The current arms have been borne since 28 December 1957.

Coat of arms of Monsheim
Coat of arms of Kriegsheim

==Culture and sightseeing==

===Cultural monuments===
- Castle: In the 17th century, the old castle was converted into a Renaissance château.
- On the castle grounds is found the “Hinkelstein”, a menhir which may well be from the New Stone Age.

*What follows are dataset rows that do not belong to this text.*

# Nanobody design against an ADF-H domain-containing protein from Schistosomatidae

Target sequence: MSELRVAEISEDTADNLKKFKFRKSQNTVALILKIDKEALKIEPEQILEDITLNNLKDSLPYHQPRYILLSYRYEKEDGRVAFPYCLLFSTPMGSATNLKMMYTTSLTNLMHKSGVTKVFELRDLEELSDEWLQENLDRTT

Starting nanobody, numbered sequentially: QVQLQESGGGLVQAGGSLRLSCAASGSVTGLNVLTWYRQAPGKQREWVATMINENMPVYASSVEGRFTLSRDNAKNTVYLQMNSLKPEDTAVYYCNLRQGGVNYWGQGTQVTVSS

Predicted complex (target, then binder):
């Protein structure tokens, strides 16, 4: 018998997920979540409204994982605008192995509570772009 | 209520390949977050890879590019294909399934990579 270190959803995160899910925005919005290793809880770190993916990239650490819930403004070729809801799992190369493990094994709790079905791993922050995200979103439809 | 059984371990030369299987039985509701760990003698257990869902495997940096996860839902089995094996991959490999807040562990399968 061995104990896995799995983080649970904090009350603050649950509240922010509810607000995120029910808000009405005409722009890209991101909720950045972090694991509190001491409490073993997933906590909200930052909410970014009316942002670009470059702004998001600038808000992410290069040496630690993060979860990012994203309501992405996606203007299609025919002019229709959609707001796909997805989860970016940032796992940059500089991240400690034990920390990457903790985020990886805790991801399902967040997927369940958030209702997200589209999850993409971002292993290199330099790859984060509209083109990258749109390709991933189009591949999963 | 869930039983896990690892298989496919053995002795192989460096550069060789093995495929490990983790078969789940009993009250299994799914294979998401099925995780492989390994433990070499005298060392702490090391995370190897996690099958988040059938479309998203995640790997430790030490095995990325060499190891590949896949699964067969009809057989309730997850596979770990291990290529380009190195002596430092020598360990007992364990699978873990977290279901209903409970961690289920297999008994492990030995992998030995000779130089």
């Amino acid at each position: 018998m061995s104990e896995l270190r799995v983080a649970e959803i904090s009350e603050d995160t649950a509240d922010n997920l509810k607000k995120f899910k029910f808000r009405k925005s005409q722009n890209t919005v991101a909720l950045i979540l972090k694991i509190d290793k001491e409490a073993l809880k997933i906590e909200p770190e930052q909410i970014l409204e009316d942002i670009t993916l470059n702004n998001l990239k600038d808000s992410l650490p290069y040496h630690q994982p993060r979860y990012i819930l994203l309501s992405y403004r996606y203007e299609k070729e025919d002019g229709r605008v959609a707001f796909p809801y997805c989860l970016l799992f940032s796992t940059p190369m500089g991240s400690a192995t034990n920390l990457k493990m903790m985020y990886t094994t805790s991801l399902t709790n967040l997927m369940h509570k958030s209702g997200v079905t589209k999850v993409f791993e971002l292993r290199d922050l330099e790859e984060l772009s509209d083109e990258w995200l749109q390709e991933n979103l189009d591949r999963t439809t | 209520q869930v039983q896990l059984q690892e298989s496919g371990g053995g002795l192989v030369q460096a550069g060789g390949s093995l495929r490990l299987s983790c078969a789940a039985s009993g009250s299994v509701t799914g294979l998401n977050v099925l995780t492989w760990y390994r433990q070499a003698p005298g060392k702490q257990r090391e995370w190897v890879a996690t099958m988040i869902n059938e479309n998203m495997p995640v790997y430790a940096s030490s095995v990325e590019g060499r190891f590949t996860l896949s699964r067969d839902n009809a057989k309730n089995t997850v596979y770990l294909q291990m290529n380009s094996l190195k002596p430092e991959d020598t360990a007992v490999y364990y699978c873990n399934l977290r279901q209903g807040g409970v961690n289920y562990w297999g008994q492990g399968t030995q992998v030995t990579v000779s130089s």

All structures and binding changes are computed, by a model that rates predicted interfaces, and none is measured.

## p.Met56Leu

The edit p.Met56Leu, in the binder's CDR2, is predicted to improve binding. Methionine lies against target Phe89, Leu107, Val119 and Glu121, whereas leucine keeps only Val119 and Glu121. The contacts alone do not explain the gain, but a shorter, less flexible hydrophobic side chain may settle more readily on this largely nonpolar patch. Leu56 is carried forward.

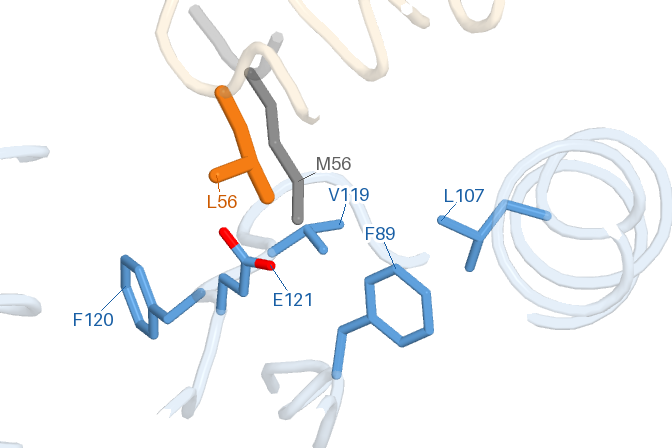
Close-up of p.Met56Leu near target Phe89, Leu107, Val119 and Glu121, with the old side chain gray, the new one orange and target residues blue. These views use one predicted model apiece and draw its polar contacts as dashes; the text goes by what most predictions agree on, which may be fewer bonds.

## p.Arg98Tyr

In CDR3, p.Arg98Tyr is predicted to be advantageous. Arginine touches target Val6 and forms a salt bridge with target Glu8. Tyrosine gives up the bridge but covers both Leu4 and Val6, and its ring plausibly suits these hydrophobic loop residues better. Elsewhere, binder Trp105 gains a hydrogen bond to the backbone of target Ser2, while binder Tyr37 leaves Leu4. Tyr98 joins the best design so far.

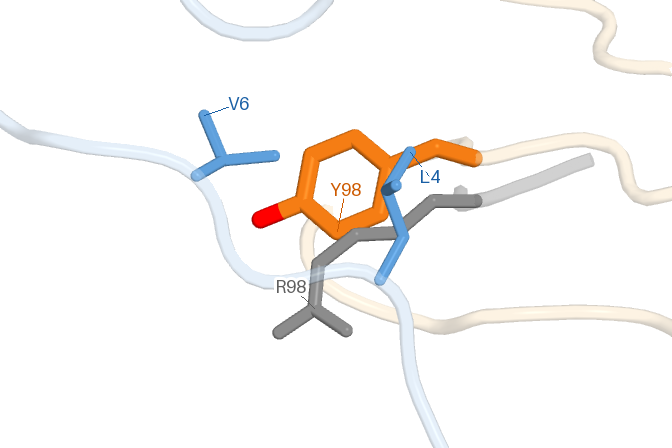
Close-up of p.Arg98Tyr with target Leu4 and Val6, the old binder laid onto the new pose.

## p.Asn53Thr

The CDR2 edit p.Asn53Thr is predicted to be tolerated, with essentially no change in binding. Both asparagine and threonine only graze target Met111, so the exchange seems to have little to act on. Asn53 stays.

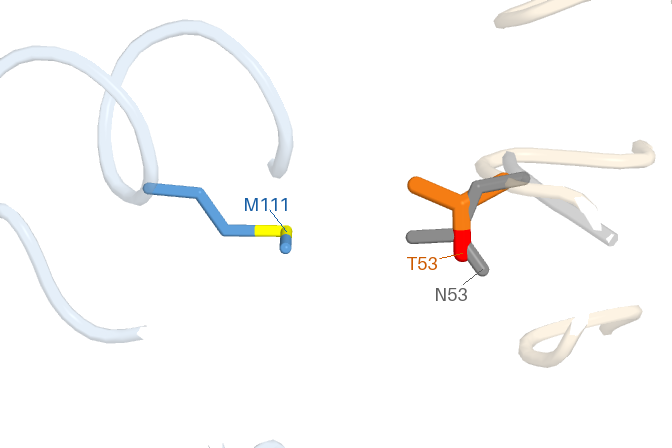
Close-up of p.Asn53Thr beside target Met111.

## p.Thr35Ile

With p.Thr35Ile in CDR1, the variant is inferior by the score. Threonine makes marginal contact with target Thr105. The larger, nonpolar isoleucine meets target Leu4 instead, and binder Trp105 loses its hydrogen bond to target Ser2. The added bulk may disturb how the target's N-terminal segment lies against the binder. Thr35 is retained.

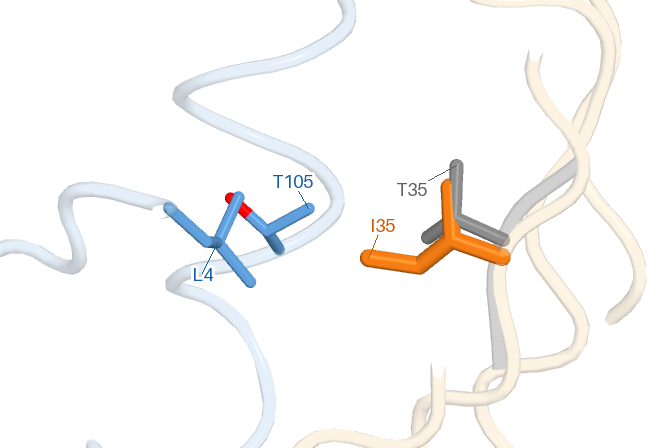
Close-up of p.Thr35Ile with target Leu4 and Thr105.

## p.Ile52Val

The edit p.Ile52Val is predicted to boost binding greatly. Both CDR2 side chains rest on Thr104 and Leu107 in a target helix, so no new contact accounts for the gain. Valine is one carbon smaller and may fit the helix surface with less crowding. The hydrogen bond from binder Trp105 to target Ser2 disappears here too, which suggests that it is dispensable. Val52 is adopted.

==Economy and infrastructure==

===Transport===
In Monsheim, Bundesstraßen 271 and 47 cross each other. Monsheim station lies on the Rheinhessenbahn (railway), which runs from Bingen am Rhein to Worms. Moreover, the Zellertalbahn begins in Monsheim, running to Langmeil, an outlying centre of Winnweiler, on which excursion trains go to Hochspeyer in the summer. The Pfälzische Nordbahn also begins in Monsheim. On summertime weekends and holidays, journeys on the Elsass-Express ("Alsace Express") to Wissembourg are possible. There is also a bus route beginning in Monsheim, number 921, that goes to Kirchheimbolanden.

===Education===
- Heinrich-von-Gagern-Grundschule (primary school)

==Famous people==
- David Möllinger (1709–1786), German agrarian reformer
- Ernst von Gagern (1807-1865), important priest in the Diocese of Speyer.